WHAT IS BEING ASKED
Wherever the word "NEAVLRAVAAIAAYYRNYKDEMDEEDKKEIKAFLRQLKSVVEQMKEDDPDSKALDEALQILDELLS" occurs in the lines below, copy the whole line.

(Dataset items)
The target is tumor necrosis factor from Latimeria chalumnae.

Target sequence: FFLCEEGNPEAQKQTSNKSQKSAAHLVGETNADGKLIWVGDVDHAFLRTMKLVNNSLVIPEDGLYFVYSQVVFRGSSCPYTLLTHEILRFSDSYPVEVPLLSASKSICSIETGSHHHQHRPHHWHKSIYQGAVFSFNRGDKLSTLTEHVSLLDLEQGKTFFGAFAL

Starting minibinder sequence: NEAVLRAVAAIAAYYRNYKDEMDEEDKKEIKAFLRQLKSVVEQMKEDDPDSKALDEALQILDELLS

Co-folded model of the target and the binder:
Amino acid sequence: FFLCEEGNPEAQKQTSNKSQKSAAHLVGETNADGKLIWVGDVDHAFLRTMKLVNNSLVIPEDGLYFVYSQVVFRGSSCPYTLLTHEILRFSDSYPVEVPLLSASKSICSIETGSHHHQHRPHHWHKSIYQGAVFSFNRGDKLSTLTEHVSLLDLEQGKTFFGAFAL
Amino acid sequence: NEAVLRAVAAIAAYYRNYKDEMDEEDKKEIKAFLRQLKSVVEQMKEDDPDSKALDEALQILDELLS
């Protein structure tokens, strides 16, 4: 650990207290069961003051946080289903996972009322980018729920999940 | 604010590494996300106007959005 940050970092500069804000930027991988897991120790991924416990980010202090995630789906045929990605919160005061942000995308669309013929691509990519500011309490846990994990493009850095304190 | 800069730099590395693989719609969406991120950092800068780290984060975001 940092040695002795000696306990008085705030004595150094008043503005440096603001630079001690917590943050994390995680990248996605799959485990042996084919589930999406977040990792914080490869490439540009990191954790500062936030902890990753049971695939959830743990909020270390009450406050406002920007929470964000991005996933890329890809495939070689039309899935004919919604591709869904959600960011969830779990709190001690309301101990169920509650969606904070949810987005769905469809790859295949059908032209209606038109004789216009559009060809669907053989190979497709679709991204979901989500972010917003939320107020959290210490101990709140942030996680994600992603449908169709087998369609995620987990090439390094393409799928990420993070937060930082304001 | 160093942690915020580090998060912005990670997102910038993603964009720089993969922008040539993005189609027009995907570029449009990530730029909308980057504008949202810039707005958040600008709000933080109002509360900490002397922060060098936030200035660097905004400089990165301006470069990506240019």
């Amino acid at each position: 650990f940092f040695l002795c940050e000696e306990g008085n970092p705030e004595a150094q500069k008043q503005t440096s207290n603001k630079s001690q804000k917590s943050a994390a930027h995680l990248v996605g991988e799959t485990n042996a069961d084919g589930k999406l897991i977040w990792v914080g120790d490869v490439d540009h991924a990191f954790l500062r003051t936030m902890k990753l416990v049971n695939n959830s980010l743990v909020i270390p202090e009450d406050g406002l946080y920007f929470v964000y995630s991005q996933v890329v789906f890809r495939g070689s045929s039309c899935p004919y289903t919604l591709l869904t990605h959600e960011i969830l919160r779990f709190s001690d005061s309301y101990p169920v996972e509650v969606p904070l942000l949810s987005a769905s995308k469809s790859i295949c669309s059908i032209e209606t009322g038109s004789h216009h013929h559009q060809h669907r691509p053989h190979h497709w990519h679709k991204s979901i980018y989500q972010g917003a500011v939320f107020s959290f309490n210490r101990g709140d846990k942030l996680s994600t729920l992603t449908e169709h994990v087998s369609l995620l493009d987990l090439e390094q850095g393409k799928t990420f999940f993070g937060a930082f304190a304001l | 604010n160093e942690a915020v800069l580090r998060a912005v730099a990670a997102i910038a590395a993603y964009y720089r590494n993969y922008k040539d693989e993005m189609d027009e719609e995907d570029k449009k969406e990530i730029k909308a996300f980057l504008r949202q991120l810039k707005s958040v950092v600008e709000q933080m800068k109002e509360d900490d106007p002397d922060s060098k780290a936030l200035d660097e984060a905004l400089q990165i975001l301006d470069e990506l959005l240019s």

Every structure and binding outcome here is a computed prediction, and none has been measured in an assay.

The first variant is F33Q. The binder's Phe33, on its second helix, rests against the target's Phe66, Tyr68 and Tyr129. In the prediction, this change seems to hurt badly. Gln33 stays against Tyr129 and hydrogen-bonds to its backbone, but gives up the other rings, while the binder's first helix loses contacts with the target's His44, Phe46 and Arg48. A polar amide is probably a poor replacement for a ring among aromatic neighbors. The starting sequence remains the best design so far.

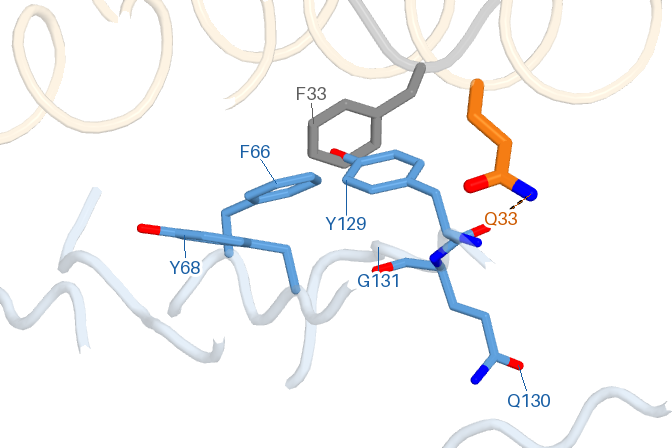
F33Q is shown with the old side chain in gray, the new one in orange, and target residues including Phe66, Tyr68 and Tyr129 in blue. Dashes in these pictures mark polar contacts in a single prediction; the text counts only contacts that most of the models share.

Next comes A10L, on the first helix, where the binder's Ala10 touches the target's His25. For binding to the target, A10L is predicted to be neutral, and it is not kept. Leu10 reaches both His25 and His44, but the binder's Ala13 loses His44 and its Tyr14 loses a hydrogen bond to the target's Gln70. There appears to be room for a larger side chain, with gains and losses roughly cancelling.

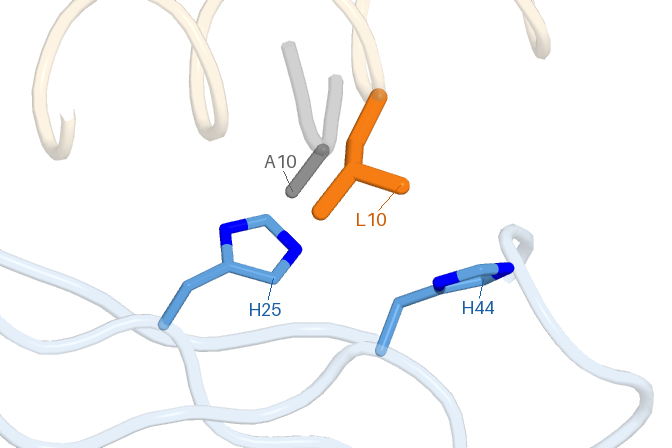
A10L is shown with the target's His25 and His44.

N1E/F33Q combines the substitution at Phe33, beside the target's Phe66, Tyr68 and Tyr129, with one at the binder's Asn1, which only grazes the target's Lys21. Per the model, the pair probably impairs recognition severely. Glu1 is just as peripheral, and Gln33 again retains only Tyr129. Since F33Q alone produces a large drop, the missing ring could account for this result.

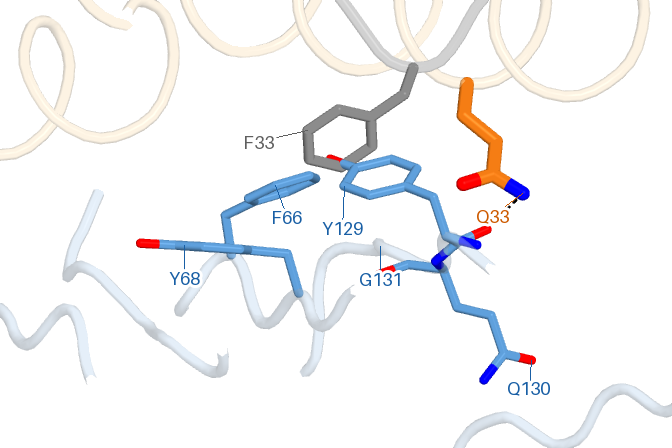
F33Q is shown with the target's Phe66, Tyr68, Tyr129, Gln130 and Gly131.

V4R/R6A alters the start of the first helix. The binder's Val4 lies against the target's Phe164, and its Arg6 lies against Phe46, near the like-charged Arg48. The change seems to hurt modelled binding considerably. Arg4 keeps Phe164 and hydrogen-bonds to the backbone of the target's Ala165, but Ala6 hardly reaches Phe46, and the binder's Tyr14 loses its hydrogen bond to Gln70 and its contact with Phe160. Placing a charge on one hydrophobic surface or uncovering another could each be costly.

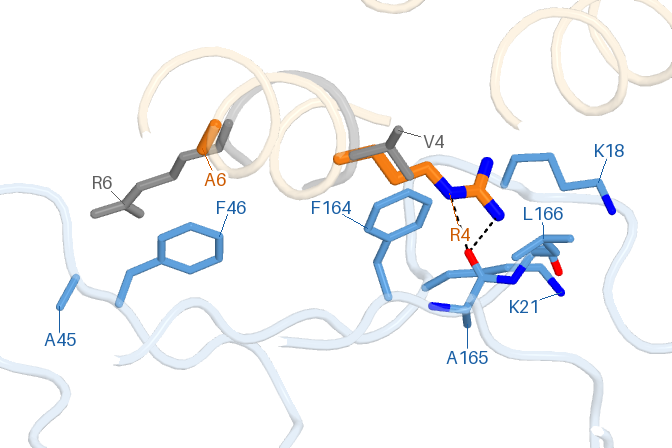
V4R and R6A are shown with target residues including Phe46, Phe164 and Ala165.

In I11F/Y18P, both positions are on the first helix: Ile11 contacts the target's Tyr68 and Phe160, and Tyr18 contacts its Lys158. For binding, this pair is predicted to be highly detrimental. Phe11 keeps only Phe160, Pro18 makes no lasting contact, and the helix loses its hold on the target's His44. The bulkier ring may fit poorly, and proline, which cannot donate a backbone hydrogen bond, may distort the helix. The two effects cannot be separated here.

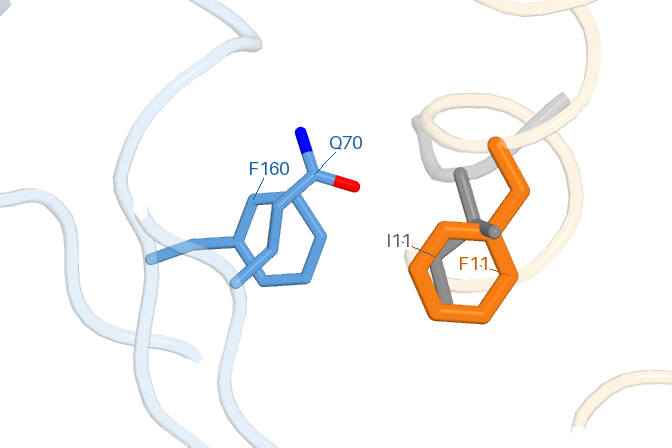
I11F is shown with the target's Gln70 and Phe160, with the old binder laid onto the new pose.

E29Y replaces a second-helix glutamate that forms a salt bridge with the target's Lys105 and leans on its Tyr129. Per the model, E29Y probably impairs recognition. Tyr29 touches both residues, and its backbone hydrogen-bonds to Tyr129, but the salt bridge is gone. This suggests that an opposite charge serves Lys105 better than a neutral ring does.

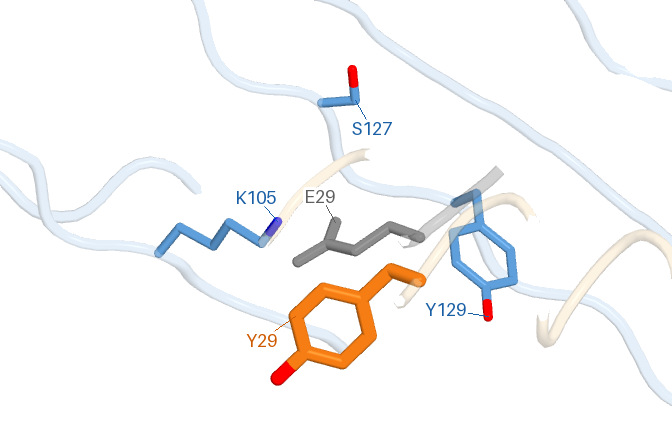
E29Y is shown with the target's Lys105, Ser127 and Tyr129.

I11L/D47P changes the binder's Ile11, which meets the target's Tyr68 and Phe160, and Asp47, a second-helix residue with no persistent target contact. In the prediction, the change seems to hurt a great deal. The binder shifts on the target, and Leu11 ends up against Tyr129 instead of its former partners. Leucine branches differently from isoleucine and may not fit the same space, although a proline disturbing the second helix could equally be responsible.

TASK OUTPUT
Starting minibinder sequence: NEAVLRAVAAIAAYYRNYKDEMDEEDKKEIKAFLRQLKSVVEQMKEDDPDSKALDEALQILDELLS
Amino acid sequence: NEAVLRAVAAIAAYYRNYKDEMDEEDKKEIKAFLRQLKSVVEQMKEDDPDSKALDEALQILDELLS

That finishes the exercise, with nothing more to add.